A good farmer would surely prepare soil before planting and then sow the seed only where the soil was cleared and ready for it.  Why waste good seed where you can be fairly sure it won’t grow?  Where’s the return for the farmer?  And yet, our Extravagant Sower appears to cast the seed everywhere — openly, freely — letting it grow (if it will) where it lands.  Just as if, as Bolz-Weber said, God doesn’t understand our rules.  God just indiscriminately throws the Word out anywhere, throws love all around the place, and beauty into places none of us may ever see.

Some of the most beautiful green and growing things I have ever come across were found in little rocky nooks, far up in the high mountains, at a distance from the beaten trails, where few ever go.  Some of the most beautiful music ever composed came from musicians who struggled in obscurity.  Brilliant strides have been made in science and in medicine by thinkers raised in impoverished and restricted surroundings.

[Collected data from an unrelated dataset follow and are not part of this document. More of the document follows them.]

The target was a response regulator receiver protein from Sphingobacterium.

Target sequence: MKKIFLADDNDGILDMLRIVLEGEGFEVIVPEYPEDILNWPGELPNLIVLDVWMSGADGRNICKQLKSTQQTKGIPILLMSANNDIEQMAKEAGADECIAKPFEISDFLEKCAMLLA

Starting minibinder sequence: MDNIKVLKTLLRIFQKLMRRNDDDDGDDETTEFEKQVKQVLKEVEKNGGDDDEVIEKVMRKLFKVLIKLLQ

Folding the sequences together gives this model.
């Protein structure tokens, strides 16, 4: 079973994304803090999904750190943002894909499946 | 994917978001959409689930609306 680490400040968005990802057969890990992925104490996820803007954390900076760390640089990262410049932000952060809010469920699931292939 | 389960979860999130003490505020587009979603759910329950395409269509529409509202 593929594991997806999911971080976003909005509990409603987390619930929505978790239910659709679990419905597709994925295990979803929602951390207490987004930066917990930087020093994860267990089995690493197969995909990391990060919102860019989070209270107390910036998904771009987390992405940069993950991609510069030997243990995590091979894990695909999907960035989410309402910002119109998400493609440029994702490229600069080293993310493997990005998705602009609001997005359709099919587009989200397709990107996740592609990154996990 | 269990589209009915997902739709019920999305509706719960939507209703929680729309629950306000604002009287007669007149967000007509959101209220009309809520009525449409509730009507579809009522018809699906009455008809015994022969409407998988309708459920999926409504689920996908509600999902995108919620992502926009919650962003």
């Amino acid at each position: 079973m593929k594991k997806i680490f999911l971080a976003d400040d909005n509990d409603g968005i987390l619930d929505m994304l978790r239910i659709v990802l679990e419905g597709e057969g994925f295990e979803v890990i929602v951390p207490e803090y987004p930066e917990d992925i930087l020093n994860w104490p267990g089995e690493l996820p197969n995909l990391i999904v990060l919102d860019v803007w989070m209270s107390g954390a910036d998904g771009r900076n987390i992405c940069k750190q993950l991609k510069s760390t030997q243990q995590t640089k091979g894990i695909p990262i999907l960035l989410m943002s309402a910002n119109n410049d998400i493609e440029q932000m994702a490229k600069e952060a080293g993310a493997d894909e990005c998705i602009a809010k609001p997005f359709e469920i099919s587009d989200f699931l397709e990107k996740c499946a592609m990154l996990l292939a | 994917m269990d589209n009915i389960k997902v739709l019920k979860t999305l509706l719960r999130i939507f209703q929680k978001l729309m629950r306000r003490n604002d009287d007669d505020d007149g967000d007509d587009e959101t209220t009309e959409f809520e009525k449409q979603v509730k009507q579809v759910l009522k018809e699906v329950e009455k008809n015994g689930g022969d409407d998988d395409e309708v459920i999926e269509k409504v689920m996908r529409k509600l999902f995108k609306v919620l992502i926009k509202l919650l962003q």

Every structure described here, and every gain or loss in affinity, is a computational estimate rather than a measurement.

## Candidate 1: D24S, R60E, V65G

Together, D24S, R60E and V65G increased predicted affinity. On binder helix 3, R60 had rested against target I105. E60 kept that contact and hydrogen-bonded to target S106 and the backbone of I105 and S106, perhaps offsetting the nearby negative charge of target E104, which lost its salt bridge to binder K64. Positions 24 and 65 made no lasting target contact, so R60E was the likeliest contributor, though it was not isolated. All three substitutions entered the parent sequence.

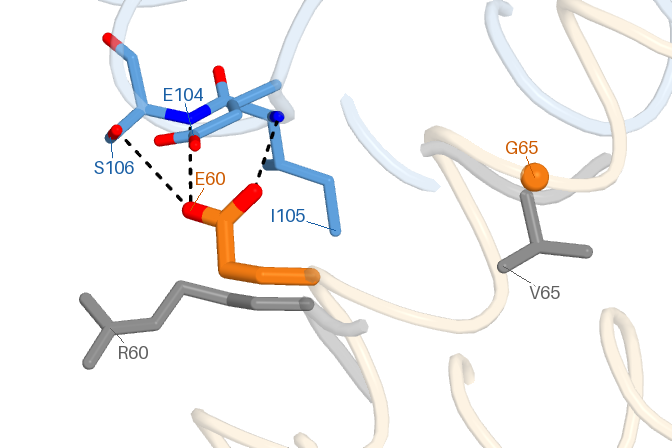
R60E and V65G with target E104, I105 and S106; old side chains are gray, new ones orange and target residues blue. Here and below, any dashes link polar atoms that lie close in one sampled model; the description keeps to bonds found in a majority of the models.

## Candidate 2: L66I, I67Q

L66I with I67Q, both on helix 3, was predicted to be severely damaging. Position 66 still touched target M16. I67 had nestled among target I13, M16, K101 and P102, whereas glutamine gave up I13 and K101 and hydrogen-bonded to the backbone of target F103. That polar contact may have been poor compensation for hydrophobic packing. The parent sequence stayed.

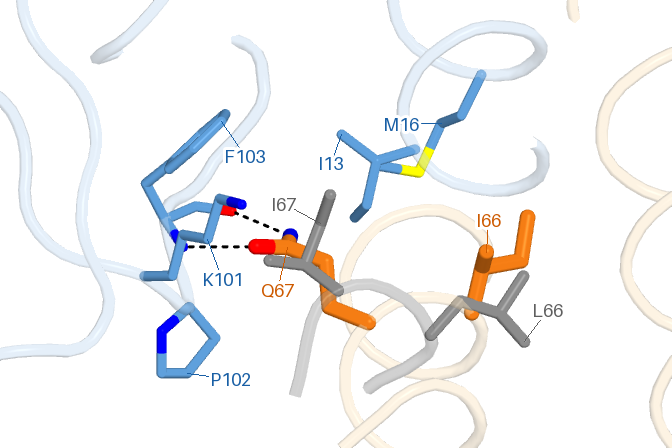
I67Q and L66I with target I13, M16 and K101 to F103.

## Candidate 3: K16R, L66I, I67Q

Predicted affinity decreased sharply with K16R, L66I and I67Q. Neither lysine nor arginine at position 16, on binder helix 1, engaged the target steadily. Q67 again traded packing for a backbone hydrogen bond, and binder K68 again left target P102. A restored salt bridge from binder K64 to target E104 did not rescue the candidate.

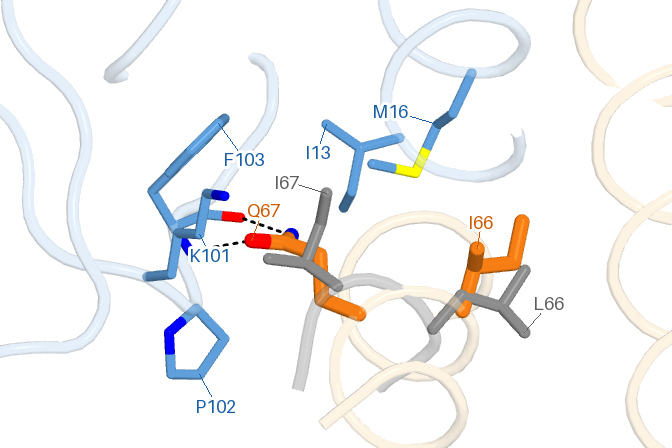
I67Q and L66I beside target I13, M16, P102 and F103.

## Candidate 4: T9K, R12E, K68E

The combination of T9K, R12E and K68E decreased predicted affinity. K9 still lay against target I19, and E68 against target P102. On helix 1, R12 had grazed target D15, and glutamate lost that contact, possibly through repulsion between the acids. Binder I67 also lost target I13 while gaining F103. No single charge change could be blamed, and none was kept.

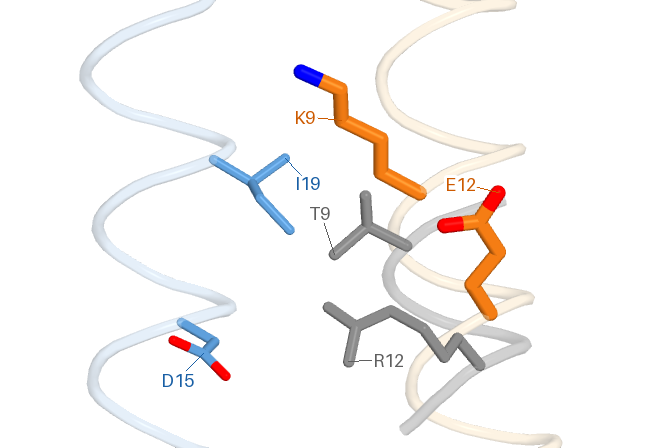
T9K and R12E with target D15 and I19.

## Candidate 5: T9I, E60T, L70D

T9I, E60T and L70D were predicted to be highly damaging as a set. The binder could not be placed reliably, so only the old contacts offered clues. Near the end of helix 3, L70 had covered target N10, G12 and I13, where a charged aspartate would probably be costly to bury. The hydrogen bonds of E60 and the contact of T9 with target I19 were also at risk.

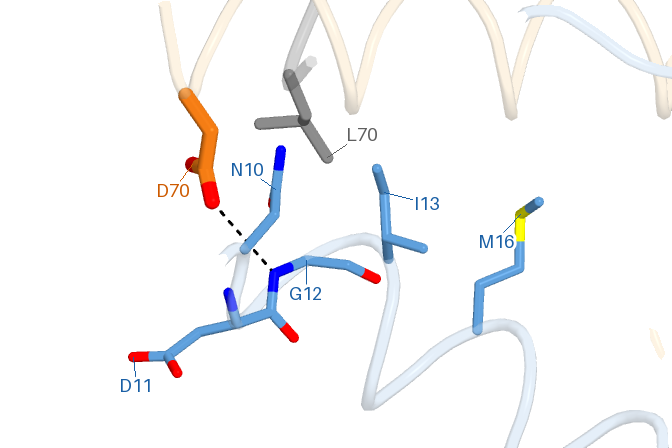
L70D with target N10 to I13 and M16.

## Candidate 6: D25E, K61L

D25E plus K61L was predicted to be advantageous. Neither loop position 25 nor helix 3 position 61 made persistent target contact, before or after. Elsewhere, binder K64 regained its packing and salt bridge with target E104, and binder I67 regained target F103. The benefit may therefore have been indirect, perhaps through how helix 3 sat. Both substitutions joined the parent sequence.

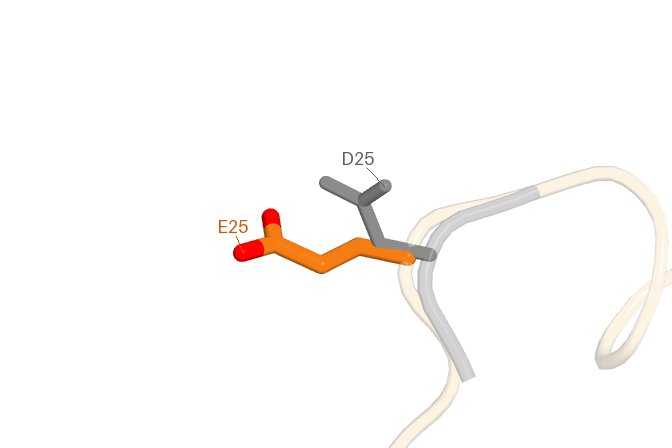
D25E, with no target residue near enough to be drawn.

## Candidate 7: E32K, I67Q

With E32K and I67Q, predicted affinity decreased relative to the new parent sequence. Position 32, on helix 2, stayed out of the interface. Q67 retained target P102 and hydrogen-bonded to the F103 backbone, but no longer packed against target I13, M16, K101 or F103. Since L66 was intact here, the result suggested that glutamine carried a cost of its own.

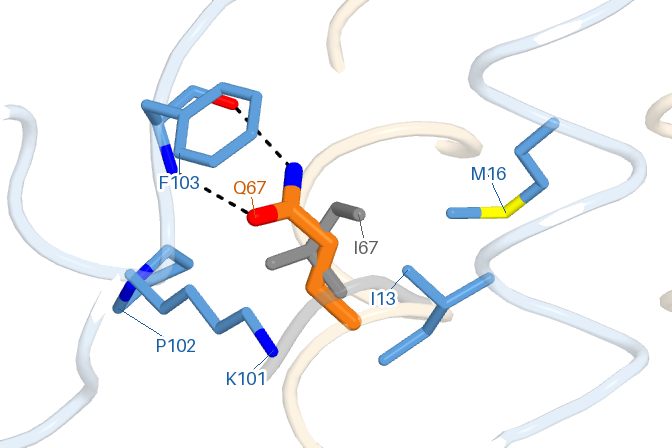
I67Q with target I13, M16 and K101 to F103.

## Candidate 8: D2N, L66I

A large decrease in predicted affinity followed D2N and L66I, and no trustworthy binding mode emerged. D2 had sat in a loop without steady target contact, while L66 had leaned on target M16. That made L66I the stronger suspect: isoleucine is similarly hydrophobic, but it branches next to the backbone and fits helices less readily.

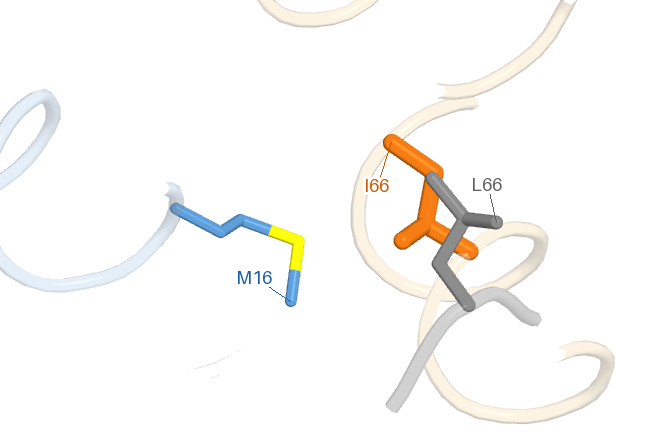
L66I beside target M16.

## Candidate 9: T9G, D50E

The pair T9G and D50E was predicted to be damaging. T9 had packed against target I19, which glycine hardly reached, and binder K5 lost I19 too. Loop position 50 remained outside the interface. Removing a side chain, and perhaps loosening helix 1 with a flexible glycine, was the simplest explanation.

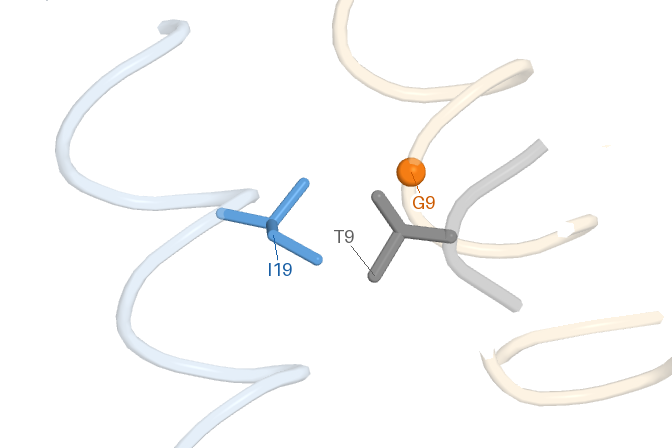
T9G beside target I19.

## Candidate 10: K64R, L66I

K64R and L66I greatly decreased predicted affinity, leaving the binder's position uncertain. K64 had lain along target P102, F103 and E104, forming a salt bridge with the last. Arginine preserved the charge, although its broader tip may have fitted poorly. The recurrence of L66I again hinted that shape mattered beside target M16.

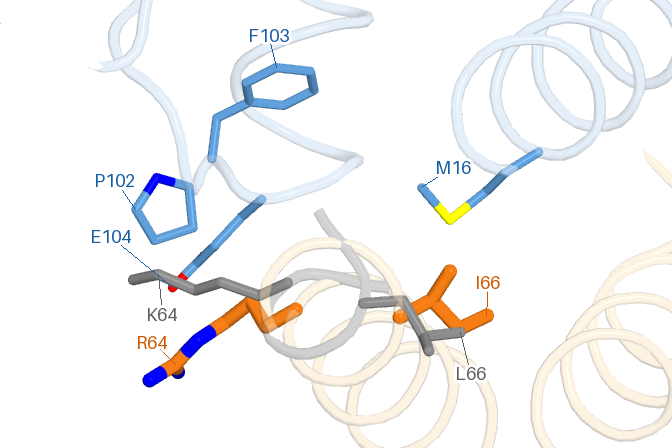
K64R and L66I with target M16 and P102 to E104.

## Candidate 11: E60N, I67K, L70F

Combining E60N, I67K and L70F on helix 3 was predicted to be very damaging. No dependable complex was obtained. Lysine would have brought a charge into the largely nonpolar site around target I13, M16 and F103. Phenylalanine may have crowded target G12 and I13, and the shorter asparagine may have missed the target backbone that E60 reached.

Our God is an extravagant God.  One who throws out love and grace in all the expected  places — and, in the most un-expected places as well.  Perhaps our task is to not become so embroiled in fighting the weeds in our cherished gardens that we miss the Morning-Glories thriving on the other side of the fence.  Don’t forget to look around you.  Don’t miss the flash of flaming red on a hummingbird’s throat or the trilling call of the tiny brown house finch.  Don’t miss the love offered by someone you might think isn’t worthy of your friendship.  Don’t miss the grace all around you just because it’s popping up where you least expect it. 

And don’t miss out on daily contact with God because you think God only speaks in a church.  God speaks—loudly, softly, publicly, privately—everywhere, and anywhere, and all the time.  Just keep throwing those seeds of love and grace around – freely and generously.